Stored dataset items:
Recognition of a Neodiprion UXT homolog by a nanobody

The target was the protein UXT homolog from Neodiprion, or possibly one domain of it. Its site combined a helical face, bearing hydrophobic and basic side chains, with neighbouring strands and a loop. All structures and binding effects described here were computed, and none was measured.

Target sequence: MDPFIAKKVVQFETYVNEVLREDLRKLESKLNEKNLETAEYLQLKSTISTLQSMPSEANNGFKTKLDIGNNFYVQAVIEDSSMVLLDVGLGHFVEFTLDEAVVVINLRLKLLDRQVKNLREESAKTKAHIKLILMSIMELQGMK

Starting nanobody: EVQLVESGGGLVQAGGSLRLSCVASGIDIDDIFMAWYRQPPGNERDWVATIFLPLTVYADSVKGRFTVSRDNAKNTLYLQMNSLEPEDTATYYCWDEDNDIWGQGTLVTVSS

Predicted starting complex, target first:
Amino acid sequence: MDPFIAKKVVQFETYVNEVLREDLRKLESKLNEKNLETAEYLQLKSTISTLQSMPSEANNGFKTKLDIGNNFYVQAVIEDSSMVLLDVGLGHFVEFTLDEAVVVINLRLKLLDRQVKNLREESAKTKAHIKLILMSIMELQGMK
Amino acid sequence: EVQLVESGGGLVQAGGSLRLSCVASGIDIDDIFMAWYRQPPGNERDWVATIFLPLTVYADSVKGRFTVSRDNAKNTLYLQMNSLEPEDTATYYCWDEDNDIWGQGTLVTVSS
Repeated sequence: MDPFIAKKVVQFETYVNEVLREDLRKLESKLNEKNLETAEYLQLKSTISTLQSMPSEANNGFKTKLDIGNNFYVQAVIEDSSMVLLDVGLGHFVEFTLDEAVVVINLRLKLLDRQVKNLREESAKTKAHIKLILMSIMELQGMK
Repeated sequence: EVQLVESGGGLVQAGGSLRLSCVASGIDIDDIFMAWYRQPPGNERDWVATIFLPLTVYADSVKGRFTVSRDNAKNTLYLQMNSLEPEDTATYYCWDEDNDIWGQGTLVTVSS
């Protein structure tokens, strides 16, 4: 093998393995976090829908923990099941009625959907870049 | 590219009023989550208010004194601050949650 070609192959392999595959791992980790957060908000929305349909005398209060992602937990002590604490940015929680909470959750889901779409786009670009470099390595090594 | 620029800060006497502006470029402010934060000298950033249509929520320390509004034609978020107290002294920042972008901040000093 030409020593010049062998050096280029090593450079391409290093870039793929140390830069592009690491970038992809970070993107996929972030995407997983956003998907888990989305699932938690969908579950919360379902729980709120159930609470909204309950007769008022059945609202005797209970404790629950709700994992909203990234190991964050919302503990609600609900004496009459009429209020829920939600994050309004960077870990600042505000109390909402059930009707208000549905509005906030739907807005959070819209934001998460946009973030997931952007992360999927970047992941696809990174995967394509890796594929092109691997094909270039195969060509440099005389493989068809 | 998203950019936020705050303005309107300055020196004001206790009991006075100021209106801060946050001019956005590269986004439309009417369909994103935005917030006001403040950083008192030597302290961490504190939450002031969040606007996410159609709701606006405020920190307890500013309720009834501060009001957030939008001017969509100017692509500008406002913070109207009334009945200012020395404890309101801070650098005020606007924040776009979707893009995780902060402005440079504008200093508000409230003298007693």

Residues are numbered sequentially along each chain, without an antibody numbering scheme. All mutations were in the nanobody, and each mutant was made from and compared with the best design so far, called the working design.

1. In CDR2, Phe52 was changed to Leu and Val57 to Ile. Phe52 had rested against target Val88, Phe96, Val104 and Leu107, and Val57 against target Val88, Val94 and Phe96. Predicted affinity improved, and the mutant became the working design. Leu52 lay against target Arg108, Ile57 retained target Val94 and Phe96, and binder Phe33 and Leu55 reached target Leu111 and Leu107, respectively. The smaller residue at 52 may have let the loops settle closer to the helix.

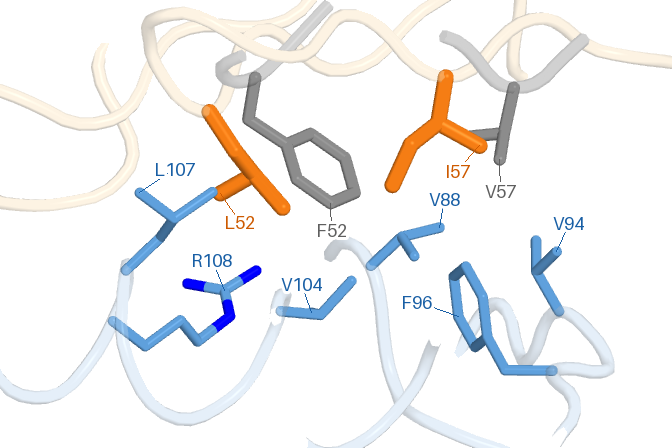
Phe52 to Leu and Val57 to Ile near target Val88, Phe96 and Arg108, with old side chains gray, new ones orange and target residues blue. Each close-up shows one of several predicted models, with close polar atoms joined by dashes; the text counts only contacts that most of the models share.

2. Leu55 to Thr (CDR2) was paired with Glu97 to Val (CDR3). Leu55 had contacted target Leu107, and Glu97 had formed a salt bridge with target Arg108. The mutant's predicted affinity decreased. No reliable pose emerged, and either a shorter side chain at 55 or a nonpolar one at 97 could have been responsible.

__Assigned task__: Your answer should consist only of the number of lines in the entries above that include "EVQLVESGGGLVQAGGSLRLSCVASGIDIDDIFMAWYRQPPGNERDWVATIFLPLTVYADSVKGRFTVSRDNAKNTLYLQMNSLEPEDTATYYCWDEDNDIWGQGTLVTVSS".

__Answer space__: 3